*** Opening of Data records ***

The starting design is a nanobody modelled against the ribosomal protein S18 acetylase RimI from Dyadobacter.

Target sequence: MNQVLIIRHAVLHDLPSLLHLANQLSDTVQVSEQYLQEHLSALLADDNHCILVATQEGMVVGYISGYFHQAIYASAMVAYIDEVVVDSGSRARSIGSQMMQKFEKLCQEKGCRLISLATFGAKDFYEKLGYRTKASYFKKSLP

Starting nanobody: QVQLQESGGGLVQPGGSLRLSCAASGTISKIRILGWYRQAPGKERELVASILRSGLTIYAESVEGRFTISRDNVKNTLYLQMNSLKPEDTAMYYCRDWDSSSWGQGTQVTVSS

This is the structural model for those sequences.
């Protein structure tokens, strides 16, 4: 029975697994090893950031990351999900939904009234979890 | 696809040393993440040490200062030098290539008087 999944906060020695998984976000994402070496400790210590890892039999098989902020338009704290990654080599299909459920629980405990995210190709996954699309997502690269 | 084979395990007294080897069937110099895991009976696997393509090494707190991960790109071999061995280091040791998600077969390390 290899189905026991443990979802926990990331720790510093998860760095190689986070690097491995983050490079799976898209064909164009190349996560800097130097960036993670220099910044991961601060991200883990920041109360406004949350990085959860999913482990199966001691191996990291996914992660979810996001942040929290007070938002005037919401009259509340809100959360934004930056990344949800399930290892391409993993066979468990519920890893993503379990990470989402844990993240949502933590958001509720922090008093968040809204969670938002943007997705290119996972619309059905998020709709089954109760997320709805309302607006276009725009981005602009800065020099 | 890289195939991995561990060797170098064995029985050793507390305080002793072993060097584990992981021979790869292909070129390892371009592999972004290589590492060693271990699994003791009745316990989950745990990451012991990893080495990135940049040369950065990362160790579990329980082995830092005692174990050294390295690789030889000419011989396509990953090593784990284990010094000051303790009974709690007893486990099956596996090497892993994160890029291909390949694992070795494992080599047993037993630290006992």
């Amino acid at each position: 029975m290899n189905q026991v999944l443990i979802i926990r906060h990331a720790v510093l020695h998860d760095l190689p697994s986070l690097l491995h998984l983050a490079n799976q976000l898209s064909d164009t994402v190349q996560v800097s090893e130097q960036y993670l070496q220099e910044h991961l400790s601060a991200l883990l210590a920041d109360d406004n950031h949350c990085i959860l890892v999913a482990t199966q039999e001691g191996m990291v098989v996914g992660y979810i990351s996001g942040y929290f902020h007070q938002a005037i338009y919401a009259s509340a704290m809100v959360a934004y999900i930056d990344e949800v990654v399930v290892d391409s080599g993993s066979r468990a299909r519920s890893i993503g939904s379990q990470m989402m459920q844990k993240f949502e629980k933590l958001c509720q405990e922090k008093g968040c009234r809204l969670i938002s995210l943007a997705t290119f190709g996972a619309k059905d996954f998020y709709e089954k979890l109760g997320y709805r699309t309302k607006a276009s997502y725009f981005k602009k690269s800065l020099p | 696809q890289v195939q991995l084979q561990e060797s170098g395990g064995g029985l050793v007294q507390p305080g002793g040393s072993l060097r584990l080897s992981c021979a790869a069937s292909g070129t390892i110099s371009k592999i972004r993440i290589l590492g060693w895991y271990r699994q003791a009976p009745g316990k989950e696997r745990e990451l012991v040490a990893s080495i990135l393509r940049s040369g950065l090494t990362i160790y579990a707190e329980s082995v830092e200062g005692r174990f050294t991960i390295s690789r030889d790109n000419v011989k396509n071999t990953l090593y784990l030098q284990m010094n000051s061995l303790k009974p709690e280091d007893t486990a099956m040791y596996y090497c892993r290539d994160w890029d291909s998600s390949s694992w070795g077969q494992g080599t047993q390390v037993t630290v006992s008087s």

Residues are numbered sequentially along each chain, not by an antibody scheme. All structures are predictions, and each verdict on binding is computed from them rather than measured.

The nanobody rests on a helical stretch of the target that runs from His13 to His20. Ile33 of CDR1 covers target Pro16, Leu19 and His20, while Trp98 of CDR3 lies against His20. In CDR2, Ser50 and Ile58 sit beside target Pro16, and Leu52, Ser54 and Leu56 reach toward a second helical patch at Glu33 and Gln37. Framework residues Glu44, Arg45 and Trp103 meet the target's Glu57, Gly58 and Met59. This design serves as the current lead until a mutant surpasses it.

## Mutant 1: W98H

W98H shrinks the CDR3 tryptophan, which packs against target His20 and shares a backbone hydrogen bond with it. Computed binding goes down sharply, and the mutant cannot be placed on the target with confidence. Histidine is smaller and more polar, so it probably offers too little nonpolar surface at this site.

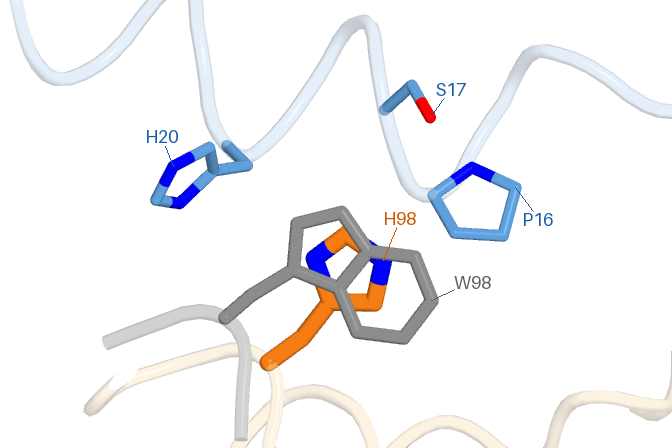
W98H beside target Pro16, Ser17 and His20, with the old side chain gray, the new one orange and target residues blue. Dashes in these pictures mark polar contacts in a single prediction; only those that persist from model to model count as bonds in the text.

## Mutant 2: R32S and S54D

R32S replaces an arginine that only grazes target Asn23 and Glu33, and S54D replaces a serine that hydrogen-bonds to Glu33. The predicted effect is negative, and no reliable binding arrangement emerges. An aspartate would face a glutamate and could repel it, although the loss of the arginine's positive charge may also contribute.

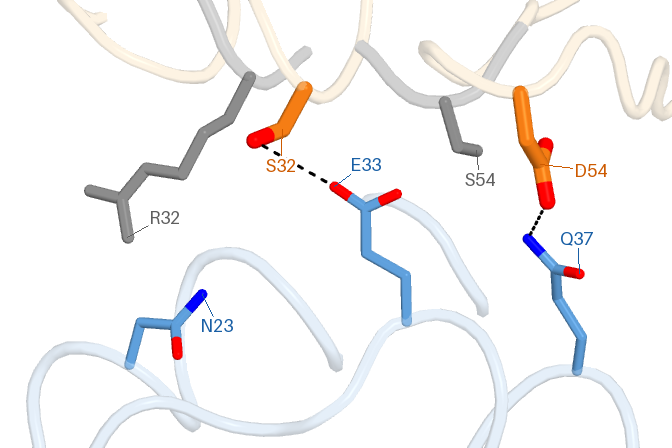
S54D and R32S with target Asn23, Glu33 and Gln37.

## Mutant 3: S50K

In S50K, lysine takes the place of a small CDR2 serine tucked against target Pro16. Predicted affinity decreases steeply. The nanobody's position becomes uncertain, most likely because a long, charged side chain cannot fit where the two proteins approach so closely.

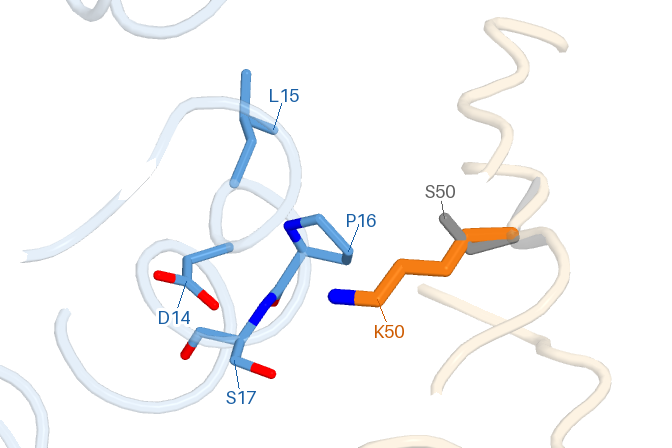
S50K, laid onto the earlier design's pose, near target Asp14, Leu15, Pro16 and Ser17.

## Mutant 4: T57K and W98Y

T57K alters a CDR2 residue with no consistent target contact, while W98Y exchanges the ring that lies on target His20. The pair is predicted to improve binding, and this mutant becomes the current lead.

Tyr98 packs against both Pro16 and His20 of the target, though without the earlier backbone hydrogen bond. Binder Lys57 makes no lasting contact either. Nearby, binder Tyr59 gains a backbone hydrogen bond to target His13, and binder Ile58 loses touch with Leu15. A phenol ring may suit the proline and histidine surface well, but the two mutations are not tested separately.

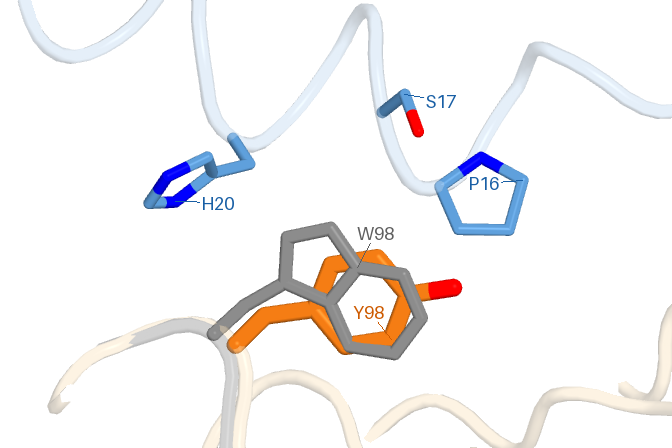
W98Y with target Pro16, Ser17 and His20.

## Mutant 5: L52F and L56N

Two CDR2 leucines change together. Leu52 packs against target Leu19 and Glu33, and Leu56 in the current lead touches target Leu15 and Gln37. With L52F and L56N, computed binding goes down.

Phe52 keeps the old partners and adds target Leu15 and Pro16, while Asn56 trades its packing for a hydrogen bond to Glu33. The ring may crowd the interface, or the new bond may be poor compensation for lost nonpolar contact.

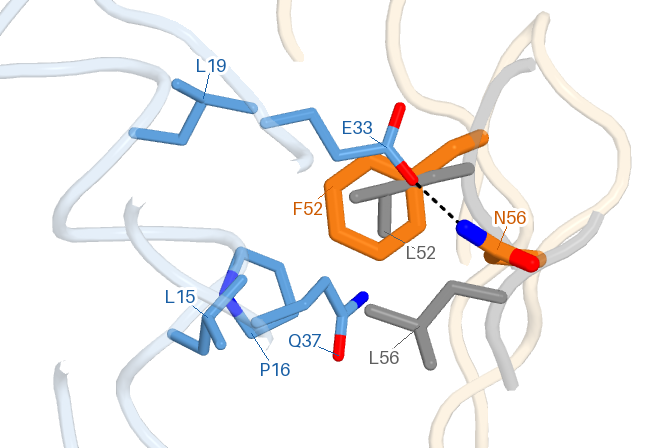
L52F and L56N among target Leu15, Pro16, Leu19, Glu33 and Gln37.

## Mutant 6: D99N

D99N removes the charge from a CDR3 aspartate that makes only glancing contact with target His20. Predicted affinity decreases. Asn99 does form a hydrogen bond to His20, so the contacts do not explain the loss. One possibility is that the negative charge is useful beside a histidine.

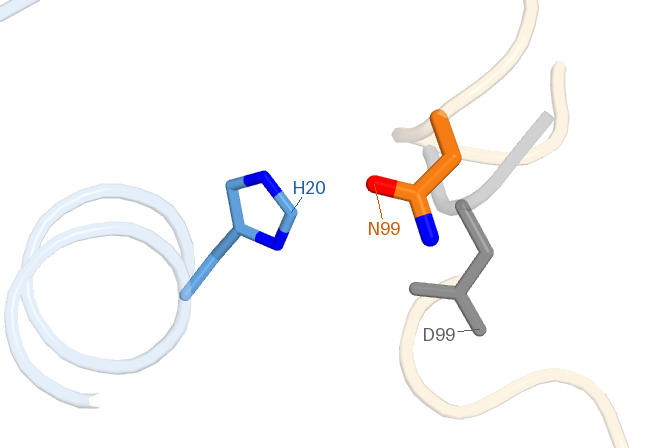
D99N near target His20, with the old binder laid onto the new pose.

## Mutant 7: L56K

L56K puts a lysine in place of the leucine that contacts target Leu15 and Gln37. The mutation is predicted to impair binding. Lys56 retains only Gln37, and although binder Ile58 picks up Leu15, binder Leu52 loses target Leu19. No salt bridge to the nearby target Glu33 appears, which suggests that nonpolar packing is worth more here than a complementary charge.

*** Close of Data records ***

An exact copy of the material above is required, free of any pictures.

*Answer area*
The starting design is a nanobody modelled against the ribosomal protein S18 acetylase RimI from Dyadobacter.

Target sequence: MNQVLIIRHAVLHDLPSLLHLANQLSDTVQVSEQYLQEHLSALLADDNHCILVATQEGMVVGYISGYFHQAIYASAMVAYIDEVVVDSGSRARSIGSQMMQKFEKLCQEKGCRLISLATFGAKDFYEKLGYRTKASYFKKSLP

Starting nanobody: QVQLQESGGGLVQPGGSLRLSCAASGTISKIRILGWYRQAPGKERELVASILRSGLTIYAESVEGRFTISRDNVKNTLYLQMNSLKPEDTAMYYCRDWDSSSWGQGTQVTVSS

This is the structural model for those sequences.
């Protein structure tokens, strides 16, 4: 029975697994090893950031990351999900939904009234979890 | 696809040393993440040490200062030098290539008087 999944906060020695998984976000994402070496400790210590890892039999098989902020338009704290990654080599299909459920629980405990995210190709996954699309997502690269 | 084979395990007294080897069937110099895991009976696997393509090494707190991960790109071999061995280091040791998600077969390390 290899189905026991443990979802926990990331720790510093998860760095190689986070690097491995983050490079799976898209064909164009190349996560800097130097960036993670220099910044991961601060991200883990920041109360406004949350990085959860999913482990199966001691191996990291996914992660979810996001942040929290007070938002005037919401009259509340809100959360934004930056990344949800399930290892391409993993066979468990519920890893993503379990990470989402844990993240949502933590958001509720922090008093968040809204969670938002943007997705290119996972619309059905998020709709089954109760997320709805309302607006276009725009981005602009800065020099 | 890289195939991995561990060797170098064995029985050793507390305080002793072993060097584990992981021979790869292909070129390892371009592999972004290589590492060693271990699994003791009745316990989950745990990451012991990893080495990135940049040369950065990362160790579990329980082995830092005692174990050294390295690789030889000419011989396509990953090593784990284990010094000051303790009974709690007893486990099956596996090497892993994160890029291909390949694992070795494992080599047993037993630290006992």
């Amino acid at each position: 029975m290899n189905q026991v999944l443990i979802i926990r906060h990331a720790v510093l020695h998860d760095l190689p697994s986070l690097l491995h998984l983050a490079n799976q976000l898209s064909d164009t994402v190349q996560v800097s090893e130097q960036y993670l070496q220099e910044h991961l400790s601060a991200l883990l210590a920041d109360d406004n950031h949350c990085i959860l890892v999913a482990t199966q039999e001691g191996m990291v098989v996914g992660y979810i990351s996001g942040y929290f902020h007070q938002a005037i338009y919401a009259s509340a704290m809100v959360a934004y999900i930056d990344e949800v990654v399930v290892d391409s080599g993993s066979r468990a299909r519920s890893i993503g939904s379990q990470m989402m459920q844990k993240f949502e629980k933590l958001c509720q405990e922090k008093g968040c009234r809204l969670i938002s995210l943007a997705t290119f190709g996972a619309k059905d996954f998020y709709e089954k979890l109760g997320y709805r699309t309302k607006a276009s997502y725009f981005k602009k690269s800065l020099p | 696809q890289v195939q991995l084979q561990e060797s170098g395990g064995g029985l050793v007294q507390p305080g002793g040393s072993l060097r584990l080897s992981c021979a790869a069937s292909g070129t390892i110099s371009k592999i972004r993440i290589l590492g060693w895991y271990r699994q003791a009976p009745g316990k989950e696997r745990e990451l012991v040490a990893s080495i990135l393509r940049s040369g950065l090494t990362i160790y579990a707190e329980s082995v830092e200062g005692r174990f050294t991960i390295s690789r030889d790109n000419v011989k396509n071999t990953l090593y784990l030098q284990m010094n000051s061995l303790k009974p709690e280091d007893t486990a099956m040791y596996y090497c892993r290539d994160w890029d291909s998600s390949s694992w070795g077969q494992g080599t047993q390390v037993t630290v006992s008087s």

Residues are numbered sequentially along each chain, not by an antibody scheme. All structures are predictions, and each verdict on binding is computed from them rather than measured.

The nanobody rests on a helical stretch of the target that runs from His13 to His20. Ile33 of CDR1 covers target Pro16, Leu19 and His20, while Trp98 of CDR3 lies against His20. In CDR2, Ser50 and Ile58 sit beside target Pro16, and Leu52, Ser54 and Leu56 reach toward a second helical patch at Glu33 and Gln37. Framework residues Glu44, Arg45 and Trp103 meet the target's Glu57, Gly58 and Met59. This design serves as the current lead until a mutant surpasses it.

## Mutant 1: W98H

W98H shrinks the CDR3 tryptophan, which packs against target His20 and shares a backbone hydrogen bond with it. Computed binding goes down sharply, and the mutant cannot be placed on the target with confidence. Histidine is smaller and more polar, so it probably offers too little nonpolar surface at this site.

W98H beside target Pro16, Ser17 and His20, with the old side chain gray, the new one orange and target residues blue. Dashes in these pictures mark polar contacts in a single prediction; only those that persist from model to model count as bonds in the text.

## Mutant 2: R32S and S54D

R32S replaces an arginine that only grazes target Asn23 and Glu33, and S54D replaces a serine that hydrogen-bonds to Glu33. The predicted effect is negative, and no reliable binding arrangement emerges. An aspartate would face a glutamate and could repel it, although the loss of the arginine's positive charge may also contribute.

S54D and R32S with target Asn23, Glu33 and Gln37.

## Mutant 3: S50K

In S50K, lysine takes the place of a small CDR2 serine tucked against target Pro16. Predicted affinity decreases steeply. The nanobody's position becomes uncertain, most likely because a long, charged side chain cannot fit where the two proteins approach so closely.

S50K, laid onto the earlier design's pose, near target Asp14, Leu15, Pro16 and Ser17.

## Mutant 4: T57K and W98Y

T57K alters a CDR2 residue with no consistent target contact, while W98Y exchanges the ring that lies on target His20. The pair is predicted to improve binding, and this mutant becomes the current lead.

Tyr98 packs against both Pro16 and His20 of the target, though without the earlier backbone hydrogen bond. Binder Lys57 makes no lasting contact either. Nearby, binder Tyr59 gains a backbone hydrogen bond to target His13, and binder Ile58 loses touch with Leu15. A phenol ring may suit the proline and histidine surface well, but the two mutations are not tested separately.

W98Y with target Pro16, Ser17 and His20.

## Mutant 5: L52F and L56N

Two CDR2 leucines change together. Leu52 packs against target Leu19 and Glu33, and Leu56 in the current lead touches target Leu15 and Gln37. With L52F and L56N, computed binding goes down.

Phe52 keeps the old partners and adds target Leu15 and Pro16, while Asn56 trades its packing for a hydrogen bond to Glu33. The ring may crowd the interface, or the new bond may be poor compensation for lost nonpolar contact.

L52F and L56N among target Leu15, Pro16, Leu19, Glu33 and Gln37.

## Mutant 6: D99N

D99N removes the charge from a CDR3 aspartate that makes only glancing contact with target His20. Predicted affinity decreases. Asn99 does form a hydrogen bond to His20, so the contacts do not explain the loss. One possibility is that the negative charge is useful beside a histidine.

D99N near target His20, with the old binder laid onto the new pose.

## Mutant 7: L56K

L56K puts a lysine in place of the leucine that contacts target Leu15 and Gln37. The mutation is predicted to impair binding. Lys56 retains only Gln37, and although binder Ile58 picks up Leu15, binder Leu52 loses target Leu19. No salt bridge to the nearby target Glu33 appears, which suggests that nonpolar packing is worth more here than a complementary charge.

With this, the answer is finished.